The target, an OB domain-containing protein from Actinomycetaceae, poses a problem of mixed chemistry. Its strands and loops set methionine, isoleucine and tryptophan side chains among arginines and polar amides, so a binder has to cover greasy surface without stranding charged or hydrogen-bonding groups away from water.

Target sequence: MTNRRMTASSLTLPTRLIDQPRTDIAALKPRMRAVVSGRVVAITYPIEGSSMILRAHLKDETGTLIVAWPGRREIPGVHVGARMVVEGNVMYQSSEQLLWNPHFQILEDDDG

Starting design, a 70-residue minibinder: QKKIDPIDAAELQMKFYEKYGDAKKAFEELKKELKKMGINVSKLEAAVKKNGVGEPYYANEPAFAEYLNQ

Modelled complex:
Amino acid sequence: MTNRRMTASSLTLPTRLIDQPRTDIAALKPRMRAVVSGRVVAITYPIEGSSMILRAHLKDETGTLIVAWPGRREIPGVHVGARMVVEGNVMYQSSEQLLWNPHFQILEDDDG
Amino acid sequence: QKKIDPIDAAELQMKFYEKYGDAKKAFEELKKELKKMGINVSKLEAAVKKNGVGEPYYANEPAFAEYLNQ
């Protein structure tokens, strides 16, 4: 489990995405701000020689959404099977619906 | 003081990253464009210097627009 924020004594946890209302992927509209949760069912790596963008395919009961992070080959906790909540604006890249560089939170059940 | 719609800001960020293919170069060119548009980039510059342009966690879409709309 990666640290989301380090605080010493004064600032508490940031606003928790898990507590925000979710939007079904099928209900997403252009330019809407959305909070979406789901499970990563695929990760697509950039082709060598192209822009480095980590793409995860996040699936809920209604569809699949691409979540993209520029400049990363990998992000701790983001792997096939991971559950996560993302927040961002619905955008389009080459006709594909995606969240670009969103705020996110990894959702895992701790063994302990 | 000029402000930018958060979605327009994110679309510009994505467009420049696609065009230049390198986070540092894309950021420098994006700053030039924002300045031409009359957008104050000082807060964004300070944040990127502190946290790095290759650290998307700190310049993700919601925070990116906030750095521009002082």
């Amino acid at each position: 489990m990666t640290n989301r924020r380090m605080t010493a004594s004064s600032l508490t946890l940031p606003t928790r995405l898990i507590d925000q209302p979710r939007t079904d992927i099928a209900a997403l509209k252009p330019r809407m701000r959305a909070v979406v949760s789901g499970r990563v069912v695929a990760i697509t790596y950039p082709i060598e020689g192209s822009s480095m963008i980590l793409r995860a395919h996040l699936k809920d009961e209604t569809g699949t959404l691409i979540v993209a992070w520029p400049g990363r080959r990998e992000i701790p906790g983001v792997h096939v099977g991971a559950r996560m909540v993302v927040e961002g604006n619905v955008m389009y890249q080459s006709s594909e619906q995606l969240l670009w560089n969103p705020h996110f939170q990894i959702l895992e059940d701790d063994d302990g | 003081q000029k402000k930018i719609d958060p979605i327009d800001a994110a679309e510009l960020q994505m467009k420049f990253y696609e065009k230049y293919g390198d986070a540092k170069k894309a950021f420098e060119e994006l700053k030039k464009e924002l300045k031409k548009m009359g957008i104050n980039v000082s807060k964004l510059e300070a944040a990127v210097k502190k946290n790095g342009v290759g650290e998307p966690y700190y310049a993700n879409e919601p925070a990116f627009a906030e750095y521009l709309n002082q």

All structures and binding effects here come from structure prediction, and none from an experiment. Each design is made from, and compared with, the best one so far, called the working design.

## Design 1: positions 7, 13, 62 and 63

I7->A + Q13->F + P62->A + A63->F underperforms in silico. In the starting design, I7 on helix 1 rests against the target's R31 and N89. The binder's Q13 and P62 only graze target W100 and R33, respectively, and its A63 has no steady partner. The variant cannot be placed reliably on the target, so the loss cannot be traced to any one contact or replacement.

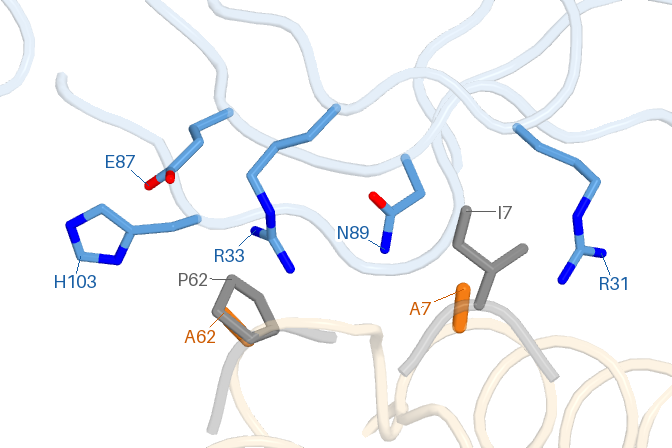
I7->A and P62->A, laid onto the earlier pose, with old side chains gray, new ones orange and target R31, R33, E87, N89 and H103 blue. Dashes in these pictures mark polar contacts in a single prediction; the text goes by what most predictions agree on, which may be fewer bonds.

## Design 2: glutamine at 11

━━━━━━━━━━━━━━━━━━━━

AIM OF THE TASK:
All entries above must be printed again verbatim, with images excluded.

ANSWER BOX:
The target, an OB domain-containing protein from Actinomycetaceae, poses a problem of mixed chemistry. Its strands and loops set methionine, isoleucine and tryptophan side chains among arginines and polar amides, so a binder has to cover greasy surface without stranding charged or hydrogen-bonding groups away from water.

Target sequence: MTNRRMTASSLTLPTRLIDQPRTDIAALKPRMRAVVSGRVVAITYPIEGSSMILRAHLKDETGTLIVAWPGRREIPGVHVGARMVVEGNVMYQSSEQLLWNPHFQILEDDDG

Starting design, a 70-residue minibinder: QKKIDPIDAAELQMKFYEKYGDAKKAFEELKKELKKMGINVSKLEAAVKKNGVGEPYYANEPAFAEYLNQ

Modelled complex:
Amino acid sequence: MTNRRMTASSLTLPTRLIDQPRTDIAALKPRMRAVVSGRVVAITYPIEGSSMILRAHLKDETGTLIVAWPGRREIPGVHVGARMVVEGNVMYQSSEQLLWNPHFQILEDDDG
Amino acid sequence: QKKIDPIDAAELQMKFYEKYGDAKKAFEELKKELKKMGINVSKLEAAVKKNGVGEPYYANEPAFAEYLNQ
């Protein structure tokens, strides 16, 4: 489990995405701000020689959404099977619906 | 003081990253464009210097627009 924020004594946890209302992927509209949760069912790596963008395919009961992070080959906790909540604006890249560089939170059940 | 719609800001960020293919170069060119548009980039510059342009966690879409709309 990666640290989301380090605080010493004064600032508490940031606003928790898990507590925000979710939007079904099928209900997403252009330019809407959305909070979406789901499970990563695929990760697509950039082709060598192209822009480095980590793409995860996040699936809920209604569809699949691409979540993209520029400049990363990998992000701790983001792997096939991971559950996560993302927040961002619905955008389009080459006709594909995606969240670009969103705020996110990894959702895992701790063994302990 | 000029402000930018958060979605327009994110679309510009994505467009420049696609065009230049390198986070540092894309950021420098994006700053030039924002300045031409009359957008104050000082807060964004300070944040990127502190946290790095290759650290998307700190310049993700919601925070990116906030750095521009002082």
């Amino acid at each position: 489990m990666t640290n989301r924020r380090m605080t010493a004594s004064s600032l508490t946890l940031p606003t928790r995405l898990i507590d925000q209302p979710r939007t079904d992927i099928a209900a997403l509209k252009p330019r809407m701000r959305a909070v979406v949760s789901g499970r990563v069912v695929a990760i697509t790596y950039p082709i060598e020689g192209s822009s480095m963008i980590l793409r995860a395919h996040l699936k809920d009961e209604t569809g699949t959404l691409i979540v993209a992070w520029p400049g990363r080959r990998e992000i701790p906790g983001v792997h096939v099977g991971a559950r996560m909540v993302v927040e961002g604006n619905v955008m389009y890249q080459s006709s594909e619906q995606l969240l670009w560089n969103p705020h996110f939170q990894i959702l895992e059940d701790d063994d302990g | 003081q000029k402000k930018i719609d958060p979605i327009d800001a994110a679309e510009l960020q994505m467009k420049f990253y696609e065009k230049y293919g390198d986070a540092k170069k894309a950021f420098e060119e994006l700053k030039k464009e924002l300045k031409k548009m009359g957008i104050n980039v000082s807060k964004l510059e300070a944040a990127v210097k502190k946290n790095g342009v290759g650290e998307p966690y700190y310049a993700n879409e919601p925070a990116f627009a906030e750095y521009l709309n002082q």

All structures and binding effects here come from structure prediction, and none from an experiment. Each design is made from, and compared with, the best one so far, called the working design.

## Design 1: positions 7, 13, 62 and 63

I7->A + Q13->F + P62->A + A63->F underperforms in silico. In the starting design, I7 on helix 1 rests against the target's R31 and N89. The binder's Q13 and P62 only graze target W100 and R33, respectively, and its A63 has no steady partner. The variant cannot be placed reliably on the target, so the loss cannot be traced to any one contact or replacement.

I7->A and P62->A, laid onto the earlier pose, with old side chains gray, new ones orange and target R31, R33, E87, N89 and H103 blue. Dashes in these pictures mark polar contacts in a single prediction; the text goes by what most predictions agree on, which may be fewer bonds.

## Design 2: glutamine at 11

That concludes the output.